PD-DWA 60.01 lists "substance abuse” as a major rule violation. Plaintiff charges that PD-DWA 60.01 cannot be employed in disciplining inmates because it has not been promulgated as a rule. The apa prohibits the adoption of a guideline in lieu of a rule. MCL 24.226; MSA 3.560(126).
Rather than defending the validity of its rules, the department chose to argue that promulgation of rules was unnecessary since plaintiff was not a member of the public. At oral argument, defendant’s attorney stated that promulgation of PD-DWA 60.01 as a guideline under the apa was "gratuitous.”
MCL 691.1406; MSA 3.996(106).
In Prisoners’ Labor Union v Dep’t of Corrections, 61 Mich App 328; 232 NW2d 699 (1975), lv den 394 Mich 843 (1975), the Court of Appeals held that inmates are not "public employees” within the meaning of the public employment relations act, MCL 423.201 et seq.; MSA 17.455(1) et seq. The Court based its conclusion on a finding that the relationship between the inmates and the Department of Corrections is not primarily an employment relationship. The Court expressed no opinion regarding whether prisoners are members of the public.
The Spruytte court did not reach the precise question we consider here. Faced with a claim that inmates are not members of the public, and that the challenged directive therefore was exempt from the promulgation requirement, the court noted that the right of noninmates to mail materials into the prison was also affected, citing a similar holding in Schinzel v Dep’t of Corrections, 124 Mich App 217; 333 NW2d 519 (1983). The court further noted:
"A section 1983 claim adjudicated in federal court may be the only means of conclusively determining the correct interpretation of the Administrative Rule and the Policy Directive. The course of the litigation in the Marquette Circuit Court indicates that the Department of Corrections may be committed to a policy of preventing state appellate court adjudication of the controversy. The Department’s strategy apparently has been to enforce its Policy Directive despite court orders from the Marquette Circuit Court. Thus, a prisoner must litigate every time he wants to receive a book from a source other than a publisher.

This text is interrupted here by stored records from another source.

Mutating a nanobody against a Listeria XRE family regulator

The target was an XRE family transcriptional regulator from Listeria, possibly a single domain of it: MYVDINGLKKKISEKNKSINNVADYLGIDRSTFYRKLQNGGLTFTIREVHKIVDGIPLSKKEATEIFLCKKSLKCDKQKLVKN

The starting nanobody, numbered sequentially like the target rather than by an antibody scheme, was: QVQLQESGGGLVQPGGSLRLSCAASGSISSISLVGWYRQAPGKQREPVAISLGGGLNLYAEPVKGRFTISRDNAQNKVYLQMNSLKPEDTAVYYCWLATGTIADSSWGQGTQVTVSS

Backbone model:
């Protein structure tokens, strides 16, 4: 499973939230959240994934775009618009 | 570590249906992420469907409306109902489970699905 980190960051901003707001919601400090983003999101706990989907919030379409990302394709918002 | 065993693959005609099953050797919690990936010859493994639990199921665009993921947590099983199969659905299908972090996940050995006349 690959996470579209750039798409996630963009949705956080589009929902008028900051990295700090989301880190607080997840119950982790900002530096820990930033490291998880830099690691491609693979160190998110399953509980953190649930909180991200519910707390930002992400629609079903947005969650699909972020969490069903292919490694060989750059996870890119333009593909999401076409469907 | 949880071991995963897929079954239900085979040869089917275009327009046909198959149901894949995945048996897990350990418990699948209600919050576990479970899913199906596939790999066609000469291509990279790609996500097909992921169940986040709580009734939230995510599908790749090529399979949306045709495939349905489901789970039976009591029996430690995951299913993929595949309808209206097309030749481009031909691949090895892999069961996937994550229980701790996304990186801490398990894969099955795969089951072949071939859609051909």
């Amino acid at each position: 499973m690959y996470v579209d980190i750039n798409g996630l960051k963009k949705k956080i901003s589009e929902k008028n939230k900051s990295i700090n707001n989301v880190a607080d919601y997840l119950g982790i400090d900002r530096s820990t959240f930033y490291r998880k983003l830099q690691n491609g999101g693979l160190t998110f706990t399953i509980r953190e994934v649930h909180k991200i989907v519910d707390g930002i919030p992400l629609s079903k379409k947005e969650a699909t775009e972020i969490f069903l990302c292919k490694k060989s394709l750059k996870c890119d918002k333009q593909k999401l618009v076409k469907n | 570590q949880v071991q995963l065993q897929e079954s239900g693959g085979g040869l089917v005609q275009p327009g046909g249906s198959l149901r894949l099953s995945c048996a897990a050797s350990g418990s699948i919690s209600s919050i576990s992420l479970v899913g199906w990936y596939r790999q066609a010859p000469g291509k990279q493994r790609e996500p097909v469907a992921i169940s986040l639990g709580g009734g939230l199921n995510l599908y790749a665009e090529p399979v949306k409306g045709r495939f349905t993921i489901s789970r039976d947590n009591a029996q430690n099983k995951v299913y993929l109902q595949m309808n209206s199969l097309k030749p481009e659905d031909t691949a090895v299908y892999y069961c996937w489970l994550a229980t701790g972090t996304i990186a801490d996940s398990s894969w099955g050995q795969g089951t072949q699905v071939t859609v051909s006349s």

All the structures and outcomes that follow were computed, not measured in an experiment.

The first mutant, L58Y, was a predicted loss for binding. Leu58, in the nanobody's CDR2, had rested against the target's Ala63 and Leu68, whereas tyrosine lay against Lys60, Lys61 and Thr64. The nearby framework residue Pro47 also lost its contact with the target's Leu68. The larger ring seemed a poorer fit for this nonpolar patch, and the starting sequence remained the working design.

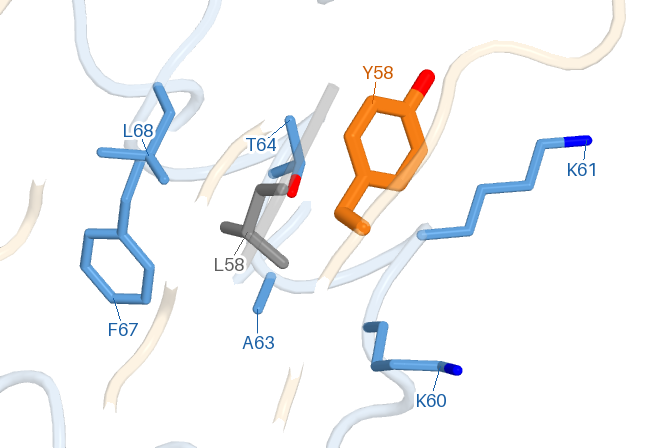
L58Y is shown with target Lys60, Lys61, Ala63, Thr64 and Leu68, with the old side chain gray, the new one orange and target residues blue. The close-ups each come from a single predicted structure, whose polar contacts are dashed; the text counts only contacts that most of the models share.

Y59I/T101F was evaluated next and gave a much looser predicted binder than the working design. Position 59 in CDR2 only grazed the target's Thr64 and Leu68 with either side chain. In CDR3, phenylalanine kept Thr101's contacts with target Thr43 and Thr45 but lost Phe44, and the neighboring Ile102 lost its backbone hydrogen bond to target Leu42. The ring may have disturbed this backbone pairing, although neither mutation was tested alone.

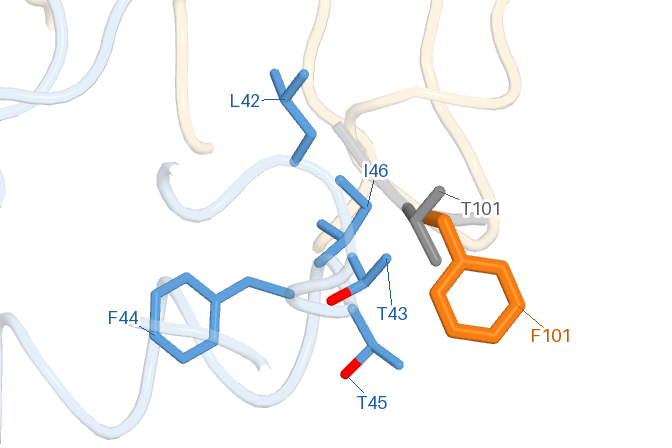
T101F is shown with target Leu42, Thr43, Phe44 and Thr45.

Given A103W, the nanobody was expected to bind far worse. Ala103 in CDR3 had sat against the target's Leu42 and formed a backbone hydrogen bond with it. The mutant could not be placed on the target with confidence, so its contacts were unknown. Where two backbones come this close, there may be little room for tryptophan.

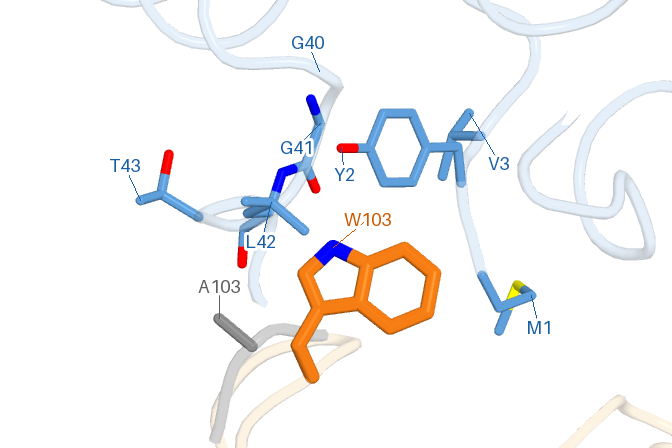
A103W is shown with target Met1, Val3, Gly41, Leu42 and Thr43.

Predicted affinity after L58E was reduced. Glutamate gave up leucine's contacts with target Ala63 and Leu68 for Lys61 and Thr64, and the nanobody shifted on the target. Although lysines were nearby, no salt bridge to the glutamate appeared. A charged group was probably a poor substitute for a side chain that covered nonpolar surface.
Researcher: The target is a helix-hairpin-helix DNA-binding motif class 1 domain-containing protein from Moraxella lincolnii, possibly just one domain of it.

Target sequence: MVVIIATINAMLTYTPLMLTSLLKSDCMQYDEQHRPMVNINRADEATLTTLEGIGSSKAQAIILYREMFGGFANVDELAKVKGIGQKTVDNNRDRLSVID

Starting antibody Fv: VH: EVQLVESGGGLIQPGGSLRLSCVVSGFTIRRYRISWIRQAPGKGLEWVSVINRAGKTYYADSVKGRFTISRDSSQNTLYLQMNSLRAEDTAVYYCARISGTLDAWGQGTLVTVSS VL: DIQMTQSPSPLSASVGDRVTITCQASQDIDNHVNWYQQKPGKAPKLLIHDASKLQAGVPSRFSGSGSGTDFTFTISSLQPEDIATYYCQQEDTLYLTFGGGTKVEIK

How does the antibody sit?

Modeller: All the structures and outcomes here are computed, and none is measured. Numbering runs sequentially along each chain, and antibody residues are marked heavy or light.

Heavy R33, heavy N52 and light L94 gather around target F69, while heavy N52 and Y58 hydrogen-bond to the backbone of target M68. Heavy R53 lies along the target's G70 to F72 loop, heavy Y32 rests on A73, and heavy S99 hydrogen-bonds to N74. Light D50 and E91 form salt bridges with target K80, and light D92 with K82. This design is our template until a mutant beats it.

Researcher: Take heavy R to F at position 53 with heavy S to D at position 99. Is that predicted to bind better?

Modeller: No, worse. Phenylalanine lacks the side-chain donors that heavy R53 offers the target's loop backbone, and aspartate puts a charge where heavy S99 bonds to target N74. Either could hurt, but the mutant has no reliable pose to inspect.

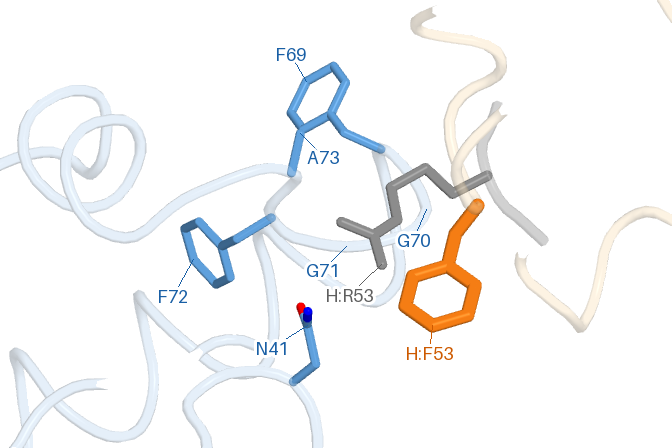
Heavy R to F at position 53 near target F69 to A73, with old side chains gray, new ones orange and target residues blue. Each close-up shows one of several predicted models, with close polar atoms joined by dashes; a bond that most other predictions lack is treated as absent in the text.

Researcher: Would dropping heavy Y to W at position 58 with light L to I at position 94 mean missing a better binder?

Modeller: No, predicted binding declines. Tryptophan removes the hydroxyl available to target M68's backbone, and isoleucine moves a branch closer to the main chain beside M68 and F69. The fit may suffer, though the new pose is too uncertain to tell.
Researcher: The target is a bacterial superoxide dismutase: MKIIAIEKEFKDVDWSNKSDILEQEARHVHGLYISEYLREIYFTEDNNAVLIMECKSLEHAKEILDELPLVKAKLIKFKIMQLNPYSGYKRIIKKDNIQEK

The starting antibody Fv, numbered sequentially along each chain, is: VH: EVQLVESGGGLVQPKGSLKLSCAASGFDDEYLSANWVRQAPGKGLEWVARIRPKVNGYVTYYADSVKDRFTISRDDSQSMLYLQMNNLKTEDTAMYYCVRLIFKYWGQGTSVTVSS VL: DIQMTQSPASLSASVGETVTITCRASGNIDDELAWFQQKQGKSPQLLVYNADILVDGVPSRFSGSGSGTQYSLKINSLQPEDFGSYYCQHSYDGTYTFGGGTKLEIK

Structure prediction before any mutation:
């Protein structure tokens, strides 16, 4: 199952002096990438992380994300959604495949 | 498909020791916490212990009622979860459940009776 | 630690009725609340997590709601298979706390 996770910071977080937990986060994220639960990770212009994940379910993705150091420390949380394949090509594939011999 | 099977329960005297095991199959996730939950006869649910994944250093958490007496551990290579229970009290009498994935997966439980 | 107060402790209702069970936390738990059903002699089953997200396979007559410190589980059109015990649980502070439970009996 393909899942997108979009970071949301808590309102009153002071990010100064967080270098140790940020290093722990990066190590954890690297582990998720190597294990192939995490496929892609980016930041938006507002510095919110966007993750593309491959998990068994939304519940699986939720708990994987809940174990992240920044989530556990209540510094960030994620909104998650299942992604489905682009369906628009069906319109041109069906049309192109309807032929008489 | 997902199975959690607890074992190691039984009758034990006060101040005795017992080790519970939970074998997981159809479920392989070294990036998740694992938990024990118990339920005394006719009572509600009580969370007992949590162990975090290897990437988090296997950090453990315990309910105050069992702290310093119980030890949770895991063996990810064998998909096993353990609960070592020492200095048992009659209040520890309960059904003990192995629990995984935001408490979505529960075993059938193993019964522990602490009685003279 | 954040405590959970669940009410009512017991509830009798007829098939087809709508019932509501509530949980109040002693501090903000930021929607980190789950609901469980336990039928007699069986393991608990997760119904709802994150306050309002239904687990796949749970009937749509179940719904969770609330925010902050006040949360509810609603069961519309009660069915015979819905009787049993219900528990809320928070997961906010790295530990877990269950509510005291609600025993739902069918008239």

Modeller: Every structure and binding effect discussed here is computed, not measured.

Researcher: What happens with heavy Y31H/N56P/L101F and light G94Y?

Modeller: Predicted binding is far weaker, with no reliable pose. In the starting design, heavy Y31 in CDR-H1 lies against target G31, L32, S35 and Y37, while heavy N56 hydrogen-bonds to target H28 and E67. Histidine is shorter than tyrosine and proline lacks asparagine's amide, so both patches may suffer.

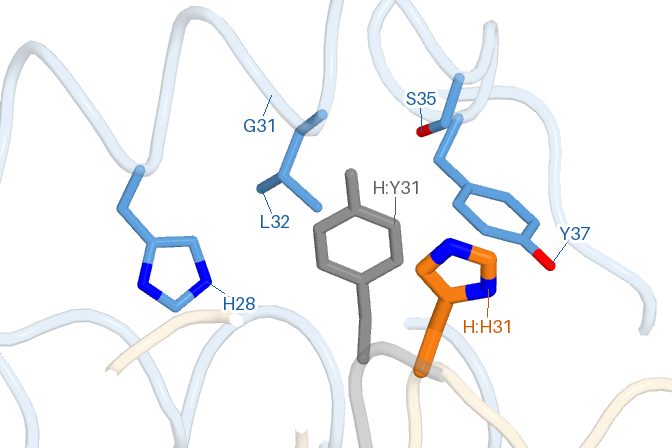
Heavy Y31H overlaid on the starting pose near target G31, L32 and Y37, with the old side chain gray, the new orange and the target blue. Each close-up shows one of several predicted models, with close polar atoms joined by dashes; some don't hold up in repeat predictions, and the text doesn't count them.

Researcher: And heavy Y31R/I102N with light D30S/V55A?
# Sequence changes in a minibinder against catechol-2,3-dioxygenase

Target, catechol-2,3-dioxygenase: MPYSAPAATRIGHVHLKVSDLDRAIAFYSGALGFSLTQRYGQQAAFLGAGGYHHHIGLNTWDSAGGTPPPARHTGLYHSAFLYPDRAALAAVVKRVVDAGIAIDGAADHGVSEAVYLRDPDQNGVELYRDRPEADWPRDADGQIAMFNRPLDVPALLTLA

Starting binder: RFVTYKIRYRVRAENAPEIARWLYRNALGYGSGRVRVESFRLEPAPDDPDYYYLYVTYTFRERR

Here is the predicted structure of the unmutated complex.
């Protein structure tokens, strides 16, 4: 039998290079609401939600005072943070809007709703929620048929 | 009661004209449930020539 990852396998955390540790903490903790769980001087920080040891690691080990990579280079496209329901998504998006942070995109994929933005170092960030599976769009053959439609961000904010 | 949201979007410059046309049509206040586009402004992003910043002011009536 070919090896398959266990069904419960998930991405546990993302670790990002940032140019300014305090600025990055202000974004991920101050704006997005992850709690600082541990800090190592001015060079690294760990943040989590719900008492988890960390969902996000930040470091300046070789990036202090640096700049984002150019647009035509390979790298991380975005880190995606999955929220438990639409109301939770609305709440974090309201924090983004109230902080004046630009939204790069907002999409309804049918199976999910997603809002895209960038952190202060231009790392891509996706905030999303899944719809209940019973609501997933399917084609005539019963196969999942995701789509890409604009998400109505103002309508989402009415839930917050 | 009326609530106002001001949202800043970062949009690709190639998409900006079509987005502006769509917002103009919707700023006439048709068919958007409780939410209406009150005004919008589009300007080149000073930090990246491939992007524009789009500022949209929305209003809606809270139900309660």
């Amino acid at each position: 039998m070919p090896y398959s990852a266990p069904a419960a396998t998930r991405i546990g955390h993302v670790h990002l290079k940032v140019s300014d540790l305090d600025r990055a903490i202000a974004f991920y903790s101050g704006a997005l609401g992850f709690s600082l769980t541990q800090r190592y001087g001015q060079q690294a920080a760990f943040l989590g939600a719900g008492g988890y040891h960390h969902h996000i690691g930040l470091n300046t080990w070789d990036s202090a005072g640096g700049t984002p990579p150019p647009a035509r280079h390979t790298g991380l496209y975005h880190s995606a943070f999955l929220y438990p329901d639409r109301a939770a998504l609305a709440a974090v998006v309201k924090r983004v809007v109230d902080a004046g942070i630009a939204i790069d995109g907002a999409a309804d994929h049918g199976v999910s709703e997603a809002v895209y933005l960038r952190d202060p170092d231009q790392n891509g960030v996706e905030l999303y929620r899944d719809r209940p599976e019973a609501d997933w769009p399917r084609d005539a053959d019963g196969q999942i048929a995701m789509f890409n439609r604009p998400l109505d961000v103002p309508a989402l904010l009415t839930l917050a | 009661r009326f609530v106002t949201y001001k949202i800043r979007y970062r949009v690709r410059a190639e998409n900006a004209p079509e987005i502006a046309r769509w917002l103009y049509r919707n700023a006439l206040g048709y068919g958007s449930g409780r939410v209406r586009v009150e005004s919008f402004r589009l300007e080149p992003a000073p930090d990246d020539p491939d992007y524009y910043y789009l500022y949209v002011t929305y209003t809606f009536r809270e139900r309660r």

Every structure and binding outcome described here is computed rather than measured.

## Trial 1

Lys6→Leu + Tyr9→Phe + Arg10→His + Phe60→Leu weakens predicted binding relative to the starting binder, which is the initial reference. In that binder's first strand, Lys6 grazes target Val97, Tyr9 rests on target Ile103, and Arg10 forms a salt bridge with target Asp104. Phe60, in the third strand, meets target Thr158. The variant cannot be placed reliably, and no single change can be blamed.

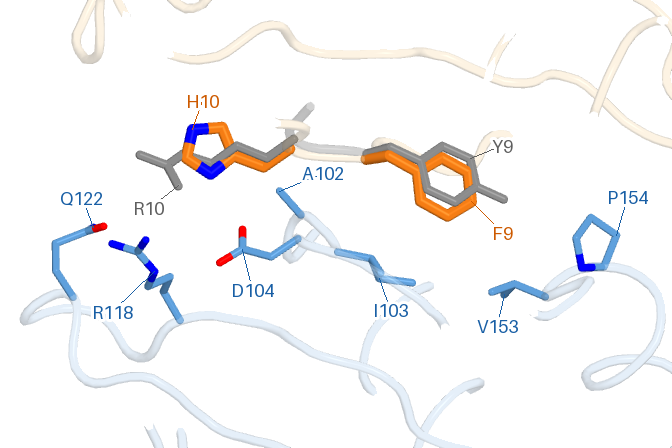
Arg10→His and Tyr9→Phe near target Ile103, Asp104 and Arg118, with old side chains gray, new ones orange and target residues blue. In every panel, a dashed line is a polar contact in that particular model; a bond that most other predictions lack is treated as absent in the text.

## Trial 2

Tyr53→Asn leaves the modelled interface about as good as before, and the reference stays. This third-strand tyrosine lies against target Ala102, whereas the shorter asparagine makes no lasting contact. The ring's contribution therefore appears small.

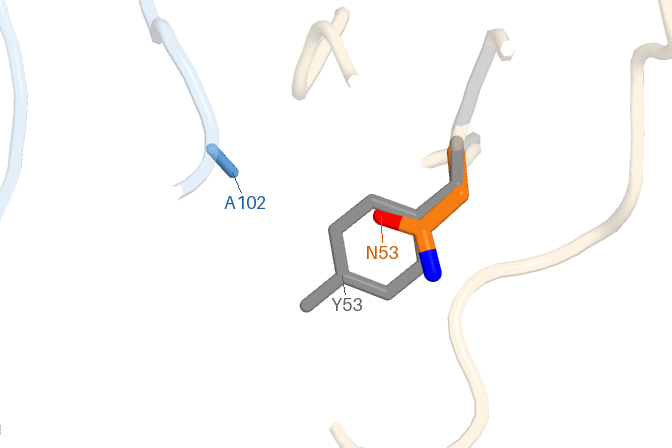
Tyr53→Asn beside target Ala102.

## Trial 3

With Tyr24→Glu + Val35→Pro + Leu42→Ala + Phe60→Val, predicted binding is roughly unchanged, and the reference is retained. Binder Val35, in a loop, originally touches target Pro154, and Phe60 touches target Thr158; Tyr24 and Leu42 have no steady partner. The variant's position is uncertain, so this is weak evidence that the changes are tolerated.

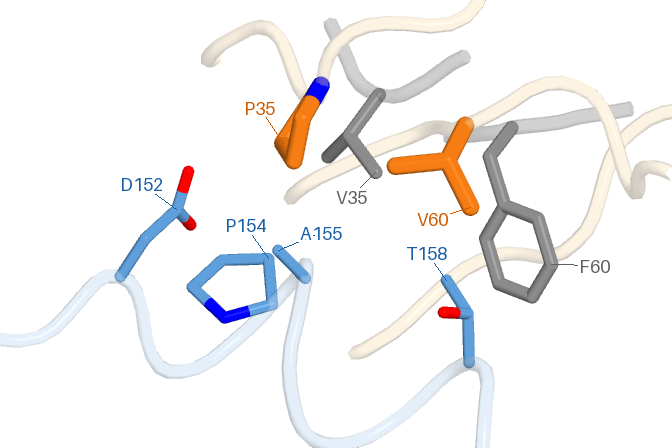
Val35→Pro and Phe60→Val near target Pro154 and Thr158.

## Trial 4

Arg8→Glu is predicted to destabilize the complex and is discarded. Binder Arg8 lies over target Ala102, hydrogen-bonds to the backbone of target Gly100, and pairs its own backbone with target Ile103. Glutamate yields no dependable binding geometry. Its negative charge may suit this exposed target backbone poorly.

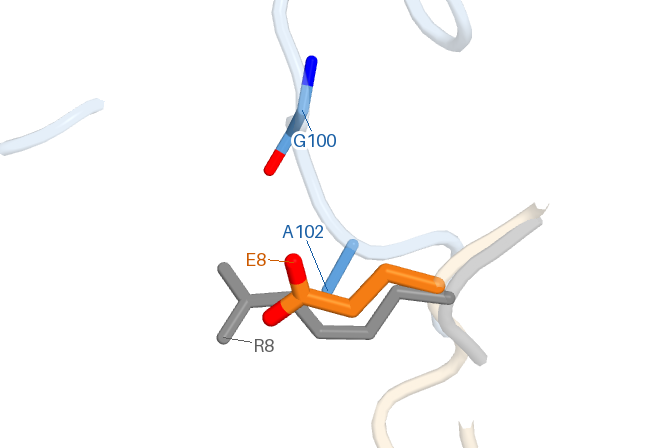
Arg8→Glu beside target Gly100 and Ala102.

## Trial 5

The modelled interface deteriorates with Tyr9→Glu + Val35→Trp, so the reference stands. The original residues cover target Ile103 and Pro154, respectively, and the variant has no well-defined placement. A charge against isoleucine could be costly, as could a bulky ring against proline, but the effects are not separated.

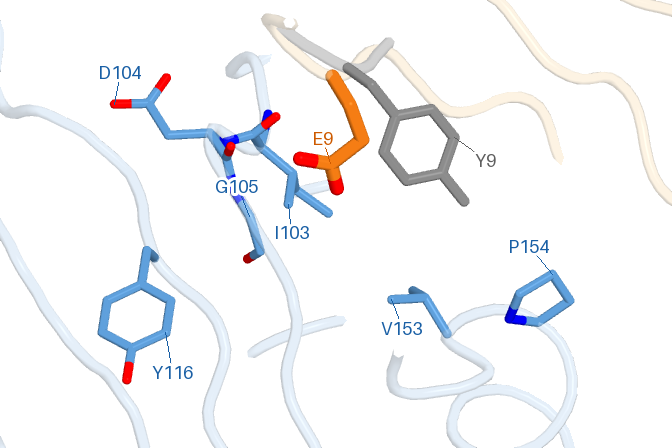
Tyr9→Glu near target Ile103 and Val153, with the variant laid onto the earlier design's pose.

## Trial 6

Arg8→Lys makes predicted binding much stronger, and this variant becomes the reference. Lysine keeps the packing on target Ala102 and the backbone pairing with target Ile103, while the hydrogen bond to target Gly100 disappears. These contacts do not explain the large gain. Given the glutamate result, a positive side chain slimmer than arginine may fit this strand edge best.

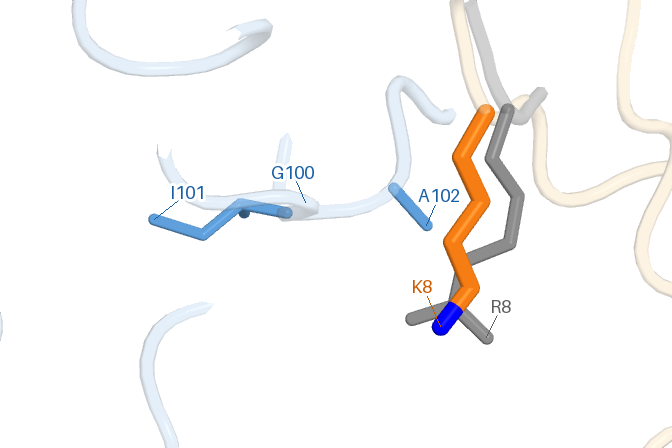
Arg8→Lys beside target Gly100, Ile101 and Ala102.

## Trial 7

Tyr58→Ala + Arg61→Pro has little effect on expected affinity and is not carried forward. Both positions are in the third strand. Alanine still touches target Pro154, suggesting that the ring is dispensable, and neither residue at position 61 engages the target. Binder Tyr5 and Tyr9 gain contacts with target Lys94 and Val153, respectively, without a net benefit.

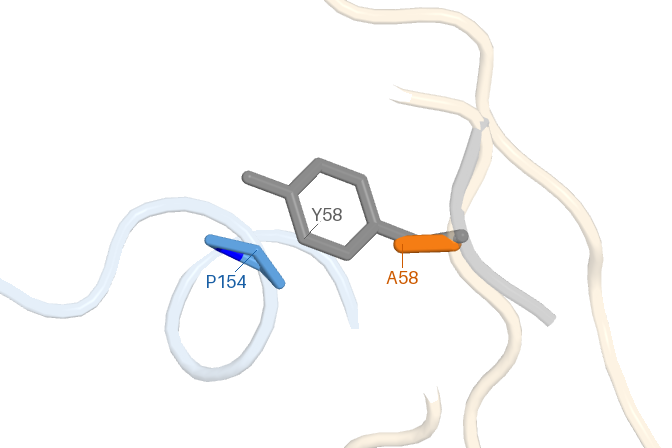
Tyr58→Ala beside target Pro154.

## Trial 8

"The Marquette Circuit Court’s contempt citations have been directed at the Department of Corrections rather than individual officers. The court has been reluctant to cite the individual officers because they are operating under the Department’s Policy Directive. Of course, the court cannot incarcerate the Department of Corrections and a fine is ineffective because the result would be mere transfer of funds from one state agency to another. Because the Marquette Circuit Court is without an effective remedy, the Department of Corrections has chosen to ignore the circuit court orders. To insulate its actions from review by the state’s appellate courts, the Department refuses to appeal the circuit court’s contempt citations, despite the pleas of the circuit judge: 'I strongly suggest to the Department that they either appeal this present order, in order that the relationship between the Policy Directive and the Administrative Rule can be clarified, or initiate procedures under the Administrative Procedure Act to have an amendment to the Administrative Code rule. ... If such an amendment is not that vital [to the order or security of the prison], the defendant Department should honor this and the prior orders of this court. . . .’ Mithrandir v Michigan Dep’t of Corrections, No. 11531, slip op at 3 (Marquette Cir Ct Feb 11, 1983).” Spruytte, supra, 502-503.